═══ The input

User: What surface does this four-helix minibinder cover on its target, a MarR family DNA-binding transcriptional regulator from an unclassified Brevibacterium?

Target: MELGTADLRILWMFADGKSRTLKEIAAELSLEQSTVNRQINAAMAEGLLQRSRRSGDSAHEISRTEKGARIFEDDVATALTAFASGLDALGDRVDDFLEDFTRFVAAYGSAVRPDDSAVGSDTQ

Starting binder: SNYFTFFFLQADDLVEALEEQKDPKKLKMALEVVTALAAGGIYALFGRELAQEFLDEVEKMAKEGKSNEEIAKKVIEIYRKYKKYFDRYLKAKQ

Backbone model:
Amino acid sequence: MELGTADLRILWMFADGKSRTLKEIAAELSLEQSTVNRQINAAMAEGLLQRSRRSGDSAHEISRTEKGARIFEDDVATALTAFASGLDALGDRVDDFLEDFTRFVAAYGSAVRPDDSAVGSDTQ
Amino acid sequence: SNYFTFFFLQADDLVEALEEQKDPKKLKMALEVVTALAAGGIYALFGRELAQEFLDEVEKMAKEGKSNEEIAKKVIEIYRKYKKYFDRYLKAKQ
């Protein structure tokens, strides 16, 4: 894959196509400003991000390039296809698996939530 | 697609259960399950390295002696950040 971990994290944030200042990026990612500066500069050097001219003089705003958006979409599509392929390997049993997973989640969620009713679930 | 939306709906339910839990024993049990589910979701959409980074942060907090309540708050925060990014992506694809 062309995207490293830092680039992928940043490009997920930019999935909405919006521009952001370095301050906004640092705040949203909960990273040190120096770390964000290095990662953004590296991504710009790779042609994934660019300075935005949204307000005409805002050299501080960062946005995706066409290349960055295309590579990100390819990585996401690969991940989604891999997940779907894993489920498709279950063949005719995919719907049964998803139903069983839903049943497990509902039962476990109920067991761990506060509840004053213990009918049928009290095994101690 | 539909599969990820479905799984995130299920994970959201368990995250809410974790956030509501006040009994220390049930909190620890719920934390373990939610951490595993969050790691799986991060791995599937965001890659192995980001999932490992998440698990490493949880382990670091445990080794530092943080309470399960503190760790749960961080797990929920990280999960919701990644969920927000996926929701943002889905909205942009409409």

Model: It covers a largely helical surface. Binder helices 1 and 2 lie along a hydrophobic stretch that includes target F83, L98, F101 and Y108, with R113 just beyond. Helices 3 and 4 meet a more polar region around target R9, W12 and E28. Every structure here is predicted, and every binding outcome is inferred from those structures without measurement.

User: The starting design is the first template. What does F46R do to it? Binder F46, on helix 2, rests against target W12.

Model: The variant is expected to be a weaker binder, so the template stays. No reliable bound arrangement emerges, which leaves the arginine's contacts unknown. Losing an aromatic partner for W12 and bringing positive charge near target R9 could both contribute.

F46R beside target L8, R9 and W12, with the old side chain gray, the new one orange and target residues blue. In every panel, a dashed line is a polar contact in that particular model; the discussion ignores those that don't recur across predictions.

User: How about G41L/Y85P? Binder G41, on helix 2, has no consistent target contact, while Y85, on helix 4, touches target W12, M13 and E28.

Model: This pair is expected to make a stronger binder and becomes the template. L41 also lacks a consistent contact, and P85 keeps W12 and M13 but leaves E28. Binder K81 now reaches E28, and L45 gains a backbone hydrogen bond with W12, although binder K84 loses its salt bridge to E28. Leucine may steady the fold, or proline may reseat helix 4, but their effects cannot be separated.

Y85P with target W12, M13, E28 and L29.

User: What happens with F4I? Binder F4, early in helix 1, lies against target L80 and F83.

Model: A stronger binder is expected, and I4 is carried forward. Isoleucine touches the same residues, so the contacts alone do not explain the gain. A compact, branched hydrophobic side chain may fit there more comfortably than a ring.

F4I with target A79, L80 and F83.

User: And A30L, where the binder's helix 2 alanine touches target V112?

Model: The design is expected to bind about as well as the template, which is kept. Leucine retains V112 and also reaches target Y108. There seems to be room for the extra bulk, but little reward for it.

══════
═══ The input

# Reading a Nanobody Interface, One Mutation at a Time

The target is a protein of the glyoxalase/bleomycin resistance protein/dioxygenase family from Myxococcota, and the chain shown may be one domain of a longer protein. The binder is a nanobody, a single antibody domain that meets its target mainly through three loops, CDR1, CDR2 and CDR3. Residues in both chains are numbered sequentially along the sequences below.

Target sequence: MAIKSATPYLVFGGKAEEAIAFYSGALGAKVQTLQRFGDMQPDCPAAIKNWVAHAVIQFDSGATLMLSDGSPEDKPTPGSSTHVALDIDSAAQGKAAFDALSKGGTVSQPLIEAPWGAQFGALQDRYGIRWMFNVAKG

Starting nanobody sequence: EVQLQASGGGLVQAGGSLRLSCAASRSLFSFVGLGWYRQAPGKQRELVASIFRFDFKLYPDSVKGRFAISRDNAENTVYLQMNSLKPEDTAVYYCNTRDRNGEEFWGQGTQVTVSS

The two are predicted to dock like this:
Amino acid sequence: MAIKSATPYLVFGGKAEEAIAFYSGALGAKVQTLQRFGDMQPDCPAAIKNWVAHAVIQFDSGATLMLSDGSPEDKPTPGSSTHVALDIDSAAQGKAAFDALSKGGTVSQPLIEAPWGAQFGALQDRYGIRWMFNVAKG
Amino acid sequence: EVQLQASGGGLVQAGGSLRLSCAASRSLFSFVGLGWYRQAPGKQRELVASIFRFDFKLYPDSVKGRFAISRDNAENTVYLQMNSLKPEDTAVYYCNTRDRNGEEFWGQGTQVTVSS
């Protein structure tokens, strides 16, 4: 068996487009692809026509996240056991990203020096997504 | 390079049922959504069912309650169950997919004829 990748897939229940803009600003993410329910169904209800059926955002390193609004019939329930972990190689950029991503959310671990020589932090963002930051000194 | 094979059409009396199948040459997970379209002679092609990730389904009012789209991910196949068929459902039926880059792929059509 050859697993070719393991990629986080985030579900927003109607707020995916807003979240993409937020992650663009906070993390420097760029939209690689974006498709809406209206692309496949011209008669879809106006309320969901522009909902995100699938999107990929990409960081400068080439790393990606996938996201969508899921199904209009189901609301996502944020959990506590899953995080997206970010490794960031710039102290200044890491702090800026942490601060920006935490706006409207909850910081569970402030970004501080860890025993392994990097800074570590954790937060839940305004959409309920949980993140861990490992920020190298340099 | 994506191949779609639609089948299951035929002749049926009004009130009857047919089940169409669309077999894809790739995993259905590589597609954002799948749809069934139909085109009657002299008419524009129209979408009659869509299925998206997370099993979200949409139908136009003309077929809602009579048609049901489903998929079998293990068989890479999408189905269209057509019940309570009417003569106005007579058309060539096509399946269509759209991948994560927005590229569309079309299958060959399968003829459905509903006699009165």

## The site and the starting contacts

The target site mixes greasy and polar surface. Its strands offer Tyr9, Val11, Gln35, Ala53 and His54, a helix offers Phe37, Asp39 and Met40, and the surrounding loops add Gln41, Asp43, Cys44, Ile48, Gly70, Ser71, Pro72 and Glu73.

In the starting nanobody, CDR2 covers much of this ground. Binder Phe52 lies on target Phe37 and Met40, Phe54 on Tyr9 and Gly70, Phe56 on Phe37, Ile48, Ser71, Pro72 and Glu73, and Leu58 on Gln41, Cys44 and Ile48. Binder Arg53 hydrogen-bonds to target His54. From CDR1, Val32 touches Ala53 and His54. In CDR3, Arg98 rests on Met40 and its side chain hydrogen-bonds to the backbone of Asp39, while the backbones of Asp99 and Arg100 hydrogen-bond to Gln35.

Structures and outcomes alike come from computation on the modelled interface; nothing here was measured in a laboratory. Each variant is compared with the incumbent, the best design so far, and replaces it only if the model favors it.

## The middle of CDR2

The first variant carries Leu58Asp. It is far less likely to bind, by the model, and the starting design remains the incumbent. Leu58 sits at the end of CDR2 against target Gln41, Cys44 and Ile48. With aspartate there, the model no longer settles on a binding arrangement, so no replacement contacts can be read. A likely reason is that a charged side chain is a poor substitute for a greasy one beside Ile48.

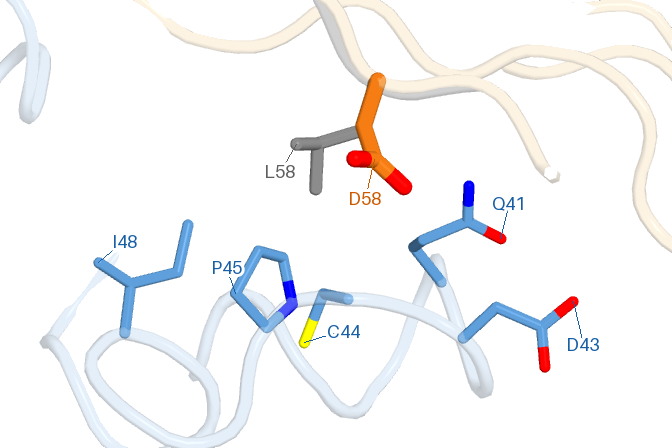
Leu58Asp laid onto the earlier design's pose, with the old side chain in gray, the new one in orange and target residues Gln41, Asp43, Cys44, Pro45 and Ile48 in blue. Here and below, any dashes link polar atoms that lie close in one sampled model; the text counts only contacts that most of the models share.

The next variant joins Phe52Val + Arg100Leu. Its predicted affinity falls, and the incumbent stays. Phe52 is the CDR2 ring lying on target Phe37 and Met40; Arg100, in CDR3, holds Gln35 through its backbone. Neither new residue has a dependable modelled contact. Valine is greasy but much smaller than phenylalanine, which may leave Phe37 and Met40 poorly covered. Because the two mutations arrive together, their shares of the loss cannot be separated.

══════

#### Assignment:
Return the count of lines in the entries above that include the word "much", without any added text.

#### Reply to the exercise:
2